Не удивительна также и его устойчивая боязнь подвалов, погребов и пещер (можно представить, как потрясали его детское воображение рассказы о драконах и чудовищах — обитателях пещер!), которые в его творчестве связаны с угрозами и гибелью. Возможно, именно поэтому, устраивая собственный дом, Тернер ловко скрыл тревоживший его подвал, отдалив от солнечных комнат, где он жил и работал. (Не это ли заметил Уолтер, когда мы ездили в Сэндикомб-Лодж? И не предположил ли он, будто Тернер пытается скрыть некий постыдный секрет, а не болезненные детские впечатления?)
Те же впечатления, думаю, вызвали у Тернера склонности к тайнам и мистификациям. Находиться дома или в любом месте, достаточно хорошо известном его матери, — это означало, что в любой момент его хрупкий детский мир может быть сметен ураганом.
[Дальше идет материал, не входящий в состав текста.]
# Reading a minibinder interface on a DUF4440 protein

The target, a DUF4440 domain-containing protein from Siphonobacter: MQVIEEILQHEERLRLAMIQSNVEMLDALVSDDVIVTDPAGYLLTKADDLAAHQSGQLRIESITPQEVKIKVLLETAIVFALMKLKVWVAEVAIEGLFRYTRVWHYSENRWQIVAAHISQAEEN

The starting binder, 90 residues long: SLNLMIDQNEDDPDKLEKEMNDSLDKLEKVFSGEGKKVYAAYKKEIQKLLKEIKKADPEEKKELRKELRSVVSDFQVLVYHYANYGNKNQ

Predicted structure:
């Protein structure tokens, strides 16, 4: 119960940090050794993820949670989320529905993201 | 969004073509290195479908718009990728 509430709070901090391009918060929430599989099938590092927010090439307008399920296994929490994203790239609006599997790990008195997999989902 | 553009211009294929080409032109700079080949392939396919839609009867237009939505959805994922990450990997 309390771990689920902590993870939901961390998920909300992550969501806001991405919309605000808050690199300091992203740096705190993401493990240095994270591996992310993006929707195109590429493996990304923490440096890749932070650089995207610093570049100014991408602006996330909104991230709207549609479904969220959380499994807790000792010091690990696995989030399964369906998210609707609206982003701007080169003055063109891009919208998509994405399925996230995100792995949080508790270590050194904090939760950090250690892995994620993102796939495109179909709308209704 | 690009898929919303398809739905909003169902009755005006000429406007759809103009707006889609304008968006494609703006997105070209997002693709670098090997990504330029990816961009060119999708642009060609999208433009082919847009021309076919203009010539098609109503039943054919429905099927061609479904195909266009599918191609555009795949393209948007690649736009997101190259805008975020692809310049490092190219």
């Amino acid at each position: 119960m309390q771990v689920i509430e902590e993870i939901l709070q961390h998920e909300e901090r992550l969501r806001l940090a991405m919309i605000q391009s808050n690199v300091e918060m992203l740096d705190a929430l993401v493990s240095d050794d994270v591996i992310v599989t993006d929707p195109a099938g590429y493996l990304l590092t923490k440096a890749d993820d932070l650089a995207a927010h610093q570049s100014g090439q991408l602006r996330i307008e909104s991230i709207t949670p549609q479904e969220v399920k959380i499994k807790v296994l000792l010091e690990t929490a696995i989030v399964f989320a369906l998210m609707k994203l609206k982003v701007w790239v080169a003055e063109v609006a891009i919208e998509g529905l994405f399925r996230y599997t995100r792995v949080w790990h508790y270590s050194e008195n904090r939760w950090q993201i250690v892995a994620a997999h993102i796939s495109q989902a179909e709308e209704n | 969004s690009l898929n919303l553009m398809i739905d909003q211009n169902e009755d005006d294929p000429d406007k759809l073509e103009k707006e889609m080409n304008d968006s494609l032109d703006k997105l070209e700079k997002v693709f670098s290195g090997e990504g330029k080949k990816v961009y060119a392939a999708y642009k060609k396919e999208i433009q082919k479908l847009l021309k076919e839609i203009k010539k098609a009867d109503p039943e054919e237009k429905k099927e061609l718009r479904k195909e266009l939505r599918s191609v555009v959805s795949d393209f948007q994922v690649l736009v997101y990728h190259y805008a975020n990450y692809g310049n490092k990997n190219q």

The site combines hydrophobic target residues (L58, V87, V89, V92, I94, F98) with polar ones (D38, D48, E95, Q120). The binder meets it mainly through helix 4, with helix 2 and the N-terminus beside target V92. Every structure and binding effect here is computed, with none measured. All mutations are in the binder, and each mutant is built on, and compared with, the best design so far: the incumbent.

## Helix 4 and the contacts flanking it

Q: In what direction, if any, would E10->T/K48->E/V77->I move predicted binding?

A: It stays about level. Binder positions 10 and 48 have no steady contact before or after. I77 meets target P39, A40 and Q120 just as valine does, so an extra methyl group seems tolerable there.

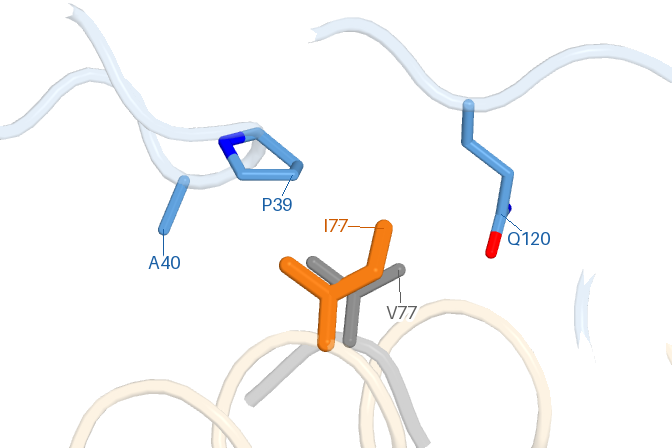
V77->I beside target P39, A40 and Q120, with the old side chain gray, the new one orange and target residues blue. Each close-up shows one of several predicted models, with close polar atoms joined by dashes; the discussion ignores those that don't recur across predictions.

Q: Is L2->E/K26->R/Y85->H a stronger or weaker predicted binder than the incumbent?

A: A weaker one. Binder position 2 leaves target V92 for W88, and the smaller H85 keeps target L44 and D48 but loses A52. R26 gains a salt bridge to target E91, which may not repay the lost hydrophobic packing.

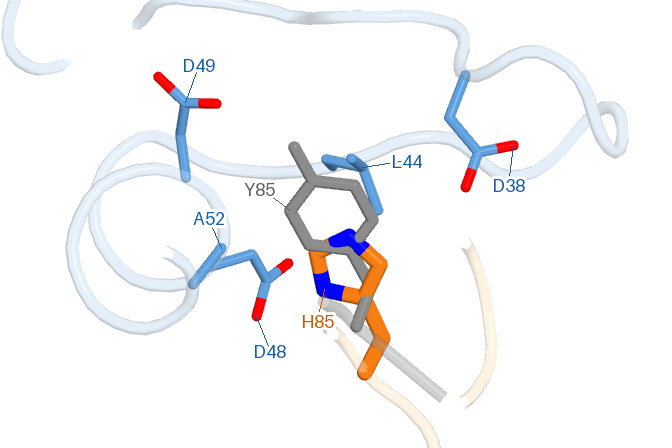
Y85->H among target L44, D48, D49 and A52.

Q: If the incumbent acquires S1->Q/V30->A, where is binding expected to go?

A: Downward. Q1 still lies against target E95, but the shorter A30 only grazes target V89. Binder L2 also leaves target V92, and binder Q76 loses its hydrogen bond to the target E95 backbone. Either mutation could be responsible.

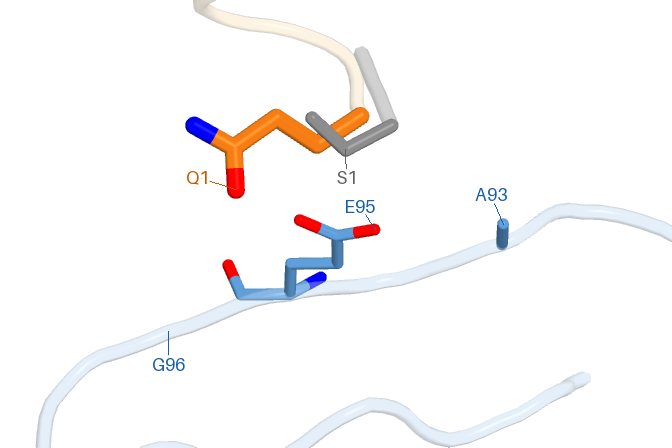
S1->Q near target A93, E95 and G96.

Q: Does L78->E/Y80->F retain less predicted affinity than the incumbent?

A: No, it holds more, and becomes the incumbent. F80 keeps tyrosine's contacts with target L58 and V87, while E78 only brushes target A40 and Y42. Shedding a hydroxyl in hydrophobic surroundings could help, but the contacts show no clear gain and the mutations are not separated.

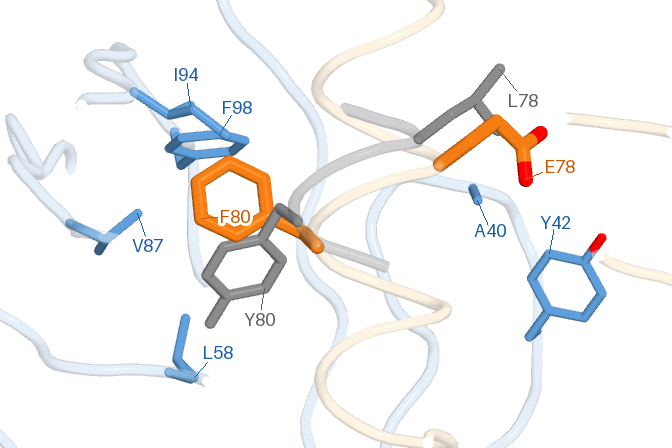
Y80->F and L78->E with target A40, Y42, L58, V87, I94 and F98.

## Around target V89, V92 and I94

Отсюда и первоначальное решение Тернера перебраться в другой конец Хэнд-корт, а потом, при первой возможности, — на Харли-стрит. Отсюда любовь к уединению и резкая реакция на вторжение в его частную жизнь. Отсюда, возможно, и путешествия, и пресловутая скрытность, и бесконечные перемещения между двумя или тремя пристанищами, иногда без извещения близких о том, куда он направился.
А как насчет картин? Смогу ли я теперь лучше понять их?
Полагаю, да. Не навеяны ли все эти ураганы, кораблекрушения, лавины материнским умопомешательством? (И, более того, нельзя ли увидеть в кровоточащих солнцах и покрытых водой чудовищах отголоски мучительных воспоминаний о том, каким стал конец ее жизни?)
Он изображал те бури, которым не мог противостоять дома, дабы обрести над ними власть. Не самый обычный способ, допускаю, но разве побуждения, двигавшие Тернером, не естественны?
В то же время творчество давало ему власть над иным миром: над великолепным, пронизанным солнцем раем, где он обретал прибежище, пусть и временное. Но и «в кипеньи бытия мы умираем». Не таков ли смысл «Залива Байя» и прочих пейзажей, усеянных руинами? Стремись, трудись, изворачивайся, однако рано или поздно агрессия помраченного рассудка, или дикой природы, или просто неотвратимо утекающее время и распад сумеют настичь и одолеть тебя.
Нам известно, что у Тернера были друзья — мужчины и женщины, принимавшие его таким как есть, окружавшие его комфортом и покоем, которых он не находил дома. К ним он испытывал, по всей вероятности, самые сильные чувства — привязанность и благодарность столь глубокие, что в некоторых случаях (отец Амалии Беннетт, Уолтер Фокс, лорд Эгремонт) они продолжали существовать, кажется, и после его смерти.